◆ **DATA PROVIDED**

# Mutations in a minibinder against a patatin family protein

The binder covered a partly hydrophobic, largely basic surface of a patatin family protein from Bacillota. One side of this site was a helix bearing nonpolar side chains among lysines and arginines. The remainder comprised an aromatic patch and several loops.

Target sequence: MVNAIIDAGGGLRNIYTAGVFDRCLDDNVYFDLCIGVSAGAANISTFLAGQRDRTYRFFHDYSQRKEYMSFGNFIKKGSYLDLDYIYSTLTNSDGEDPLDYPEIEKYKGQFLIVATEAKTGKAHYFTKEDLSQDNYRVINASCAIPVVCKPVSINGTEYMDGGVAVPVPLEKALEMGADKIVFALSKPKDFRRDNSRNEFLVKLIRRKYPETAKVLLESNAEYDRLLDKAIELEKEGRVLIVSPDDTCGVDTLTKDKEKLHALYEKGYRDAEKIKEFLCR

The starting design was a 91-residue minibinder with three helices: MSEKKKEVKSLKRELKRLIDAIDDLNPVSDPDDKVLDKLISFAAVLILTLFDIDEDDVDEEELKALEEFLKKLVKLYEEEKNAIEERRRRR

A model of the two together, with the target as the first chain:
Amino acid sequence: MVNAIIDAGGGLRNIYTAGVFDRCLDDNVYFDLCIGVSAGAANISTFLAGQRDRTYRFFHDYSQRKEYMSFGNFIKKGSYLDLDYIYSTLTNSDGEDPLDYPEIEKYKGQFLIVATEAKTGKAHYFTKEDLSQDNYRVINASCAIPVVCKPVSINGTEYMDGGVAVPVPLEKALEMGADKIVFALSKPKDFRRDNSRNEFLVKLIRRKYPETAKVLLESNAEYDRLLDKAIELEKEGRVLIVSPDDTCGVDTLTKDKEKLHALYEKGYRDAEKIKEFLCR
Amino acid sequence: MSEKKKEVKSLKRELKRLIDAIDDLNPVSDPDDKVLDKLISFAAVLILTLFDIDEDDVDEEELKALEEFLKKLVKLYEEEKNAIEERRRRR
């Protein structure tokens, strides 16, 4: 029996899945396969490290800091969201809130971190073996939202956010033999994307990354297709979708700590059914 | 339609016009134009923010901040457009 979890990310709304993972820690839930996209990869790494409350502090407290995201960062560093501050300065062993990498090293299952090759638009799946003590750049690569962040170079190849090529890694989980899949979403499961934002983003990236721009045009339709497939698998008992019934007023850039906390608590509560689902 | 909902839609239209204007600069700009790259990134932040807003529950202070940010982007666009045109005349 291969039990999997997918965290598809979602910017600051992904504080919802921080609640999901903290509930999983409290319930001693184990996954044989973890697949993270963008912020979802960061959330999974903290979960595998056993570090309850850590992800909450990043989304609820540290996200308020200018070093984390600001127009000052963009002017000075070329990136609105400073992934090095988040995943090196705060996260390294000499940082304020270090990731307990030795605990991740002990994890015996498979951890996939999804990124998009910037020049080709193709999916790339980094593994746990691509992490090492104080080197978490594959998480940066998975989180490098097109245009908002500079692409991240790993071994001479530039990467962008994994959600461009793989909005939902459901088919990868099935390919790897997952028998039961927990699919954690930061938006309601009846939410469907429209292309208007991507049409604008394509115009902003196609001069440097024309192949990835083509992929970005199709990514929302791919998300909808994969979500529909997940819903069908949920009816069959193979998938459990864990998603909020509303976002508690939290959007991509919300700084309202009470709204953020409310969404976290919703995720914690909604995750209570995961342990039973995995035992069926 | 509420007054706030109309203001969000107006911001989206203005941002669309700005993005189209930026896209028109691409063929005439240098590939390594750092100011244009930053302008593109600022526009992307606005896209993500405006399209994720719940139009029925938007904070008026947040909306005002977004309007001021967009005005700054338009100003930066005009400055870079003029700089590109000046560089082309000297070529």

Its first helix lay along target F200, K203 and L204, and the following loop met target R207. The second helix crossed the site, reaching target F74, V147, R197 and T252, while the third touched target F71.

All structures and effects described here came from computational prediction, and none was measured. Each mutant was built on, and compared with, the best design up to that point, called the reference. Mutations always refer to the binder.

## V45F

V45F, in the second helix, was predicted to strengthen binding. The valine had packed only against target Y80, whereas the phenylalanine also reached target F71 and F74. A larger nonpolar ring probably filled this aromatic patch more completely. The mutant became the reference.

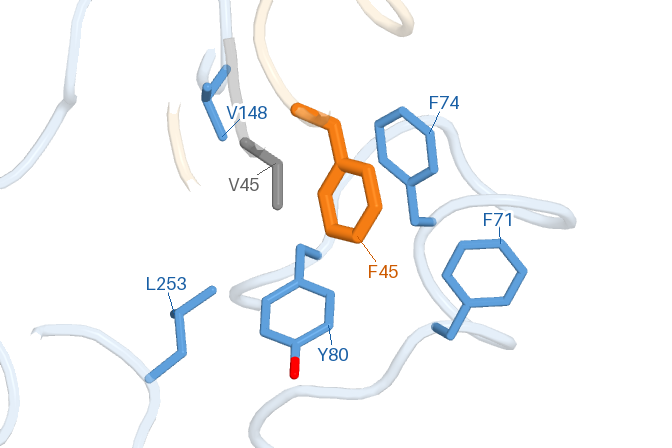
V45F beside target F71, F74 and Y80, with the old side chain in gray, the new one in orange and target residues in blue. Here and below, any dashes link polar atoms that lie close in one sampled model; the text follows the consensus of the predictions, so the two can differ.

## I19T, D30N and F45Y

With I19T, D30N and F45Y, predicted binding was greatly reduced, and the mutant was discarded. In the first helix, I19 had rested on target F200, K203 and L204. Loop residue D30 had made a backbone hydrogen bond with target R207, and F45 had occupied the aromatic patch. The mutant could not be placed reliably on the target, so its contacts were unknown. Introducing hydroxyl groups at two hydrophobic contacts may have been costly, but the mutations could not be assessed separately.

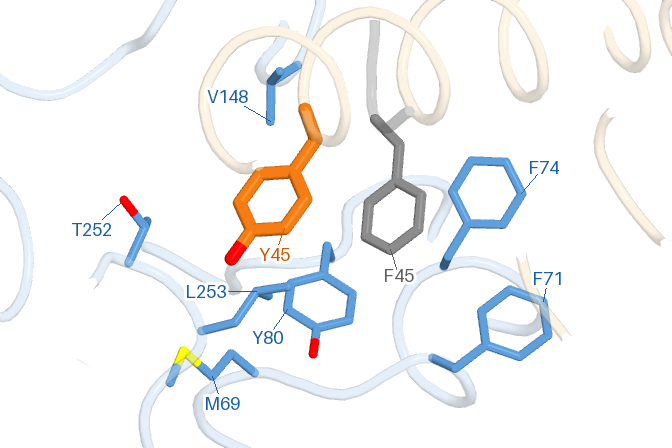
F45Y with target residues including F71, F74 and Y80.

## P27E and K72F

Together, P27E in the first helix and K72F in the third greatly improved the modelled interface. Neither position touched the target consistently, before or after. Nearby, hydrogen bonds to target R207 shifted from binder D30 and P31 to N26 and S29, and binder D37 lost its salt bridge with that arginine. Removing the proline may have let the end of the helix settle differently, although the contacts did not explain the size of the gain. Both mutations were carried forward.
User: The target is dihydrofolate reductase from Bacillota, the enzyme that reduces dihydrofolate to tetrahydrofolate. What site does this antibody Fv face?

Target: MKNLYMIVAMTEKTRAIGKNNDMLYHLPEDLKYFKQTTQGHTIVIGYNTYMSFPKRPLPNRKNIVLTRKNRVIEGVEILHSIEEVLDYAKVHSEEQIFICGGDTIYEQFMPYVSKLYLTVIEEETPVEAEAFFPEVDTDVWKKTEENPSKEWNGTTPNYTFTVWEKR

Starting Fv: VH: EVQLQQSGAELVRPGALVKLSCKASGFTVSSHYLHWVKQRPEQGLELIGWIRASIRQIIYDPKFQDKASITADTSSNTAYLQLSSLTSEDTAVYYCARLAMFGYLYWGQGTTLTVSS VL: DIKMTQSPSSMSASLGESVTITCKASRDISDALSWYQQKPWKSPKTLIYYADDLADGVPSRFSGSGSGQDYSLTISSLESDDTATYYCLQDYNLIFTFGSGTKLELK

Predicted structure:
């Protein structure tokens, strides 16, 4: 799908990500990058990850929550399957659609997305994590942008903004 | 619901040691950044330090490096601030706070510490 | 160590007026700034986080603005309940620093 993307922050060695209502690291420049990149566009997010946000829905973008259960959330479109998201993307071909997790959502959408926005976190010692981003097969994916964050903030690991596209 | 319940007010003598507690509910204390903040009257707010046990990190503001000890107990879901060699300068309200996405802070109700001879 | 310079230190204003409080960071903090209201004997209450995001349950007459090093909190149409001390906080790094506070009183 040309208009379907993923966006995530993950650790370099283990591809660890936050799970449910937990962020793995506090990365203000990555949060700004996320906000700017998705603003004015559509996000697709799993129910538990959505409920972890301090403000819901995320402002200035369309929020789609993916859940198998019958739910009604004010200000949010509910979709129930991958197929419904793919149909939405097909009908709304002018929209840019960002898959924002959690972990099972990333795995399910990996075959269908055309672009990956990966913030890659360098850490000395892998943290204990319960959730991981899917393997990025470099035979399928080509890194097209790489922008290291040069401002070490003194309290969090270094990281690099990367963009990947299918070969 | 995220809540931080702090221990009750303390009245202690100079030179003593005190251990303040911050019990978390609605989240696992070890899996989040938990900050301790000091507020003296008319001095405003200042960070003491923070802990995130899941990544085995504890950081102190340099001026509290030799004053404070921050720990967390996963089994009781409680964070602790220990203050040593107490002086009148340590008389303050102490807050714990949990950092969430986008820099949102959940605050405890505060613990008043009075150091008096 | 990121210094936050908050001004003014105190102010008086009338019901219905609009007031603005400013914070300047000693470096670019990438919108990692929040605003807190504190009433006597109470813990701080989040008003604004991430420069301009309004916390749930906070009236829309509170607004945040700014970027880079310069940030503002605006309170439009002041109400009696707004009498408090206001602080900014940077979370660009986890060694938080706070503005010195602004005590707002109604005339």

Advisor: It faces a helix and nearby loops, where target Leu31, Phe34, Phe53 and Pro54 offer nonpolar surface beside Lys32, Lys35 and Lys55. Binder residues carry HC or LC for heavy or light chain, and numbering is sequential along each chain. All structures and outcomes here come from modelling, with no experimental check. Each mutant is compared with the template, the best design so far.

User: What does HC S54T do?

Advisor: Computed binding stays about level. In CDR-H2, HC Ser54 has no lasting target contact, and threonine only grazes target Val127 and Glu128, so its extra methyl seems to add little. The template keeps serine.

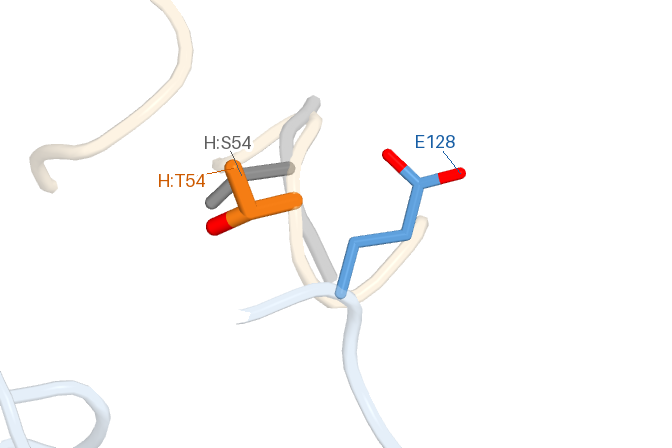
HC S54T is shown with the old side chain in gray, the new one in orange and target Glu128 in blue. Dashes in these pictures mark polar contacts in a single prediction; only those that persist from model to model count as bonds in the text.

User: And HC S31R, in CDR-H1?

◆ **EXERCISE BRIEF**
From the records above, transcribe without alteration every line from the one with "F45Y with target" to the one with "## P27E and K72F", inclusive.

◆ **SOLUTION FOR THIS PROBLEM**
F45Y with target residues including F71, F74 and Y80.

## P27E and K72F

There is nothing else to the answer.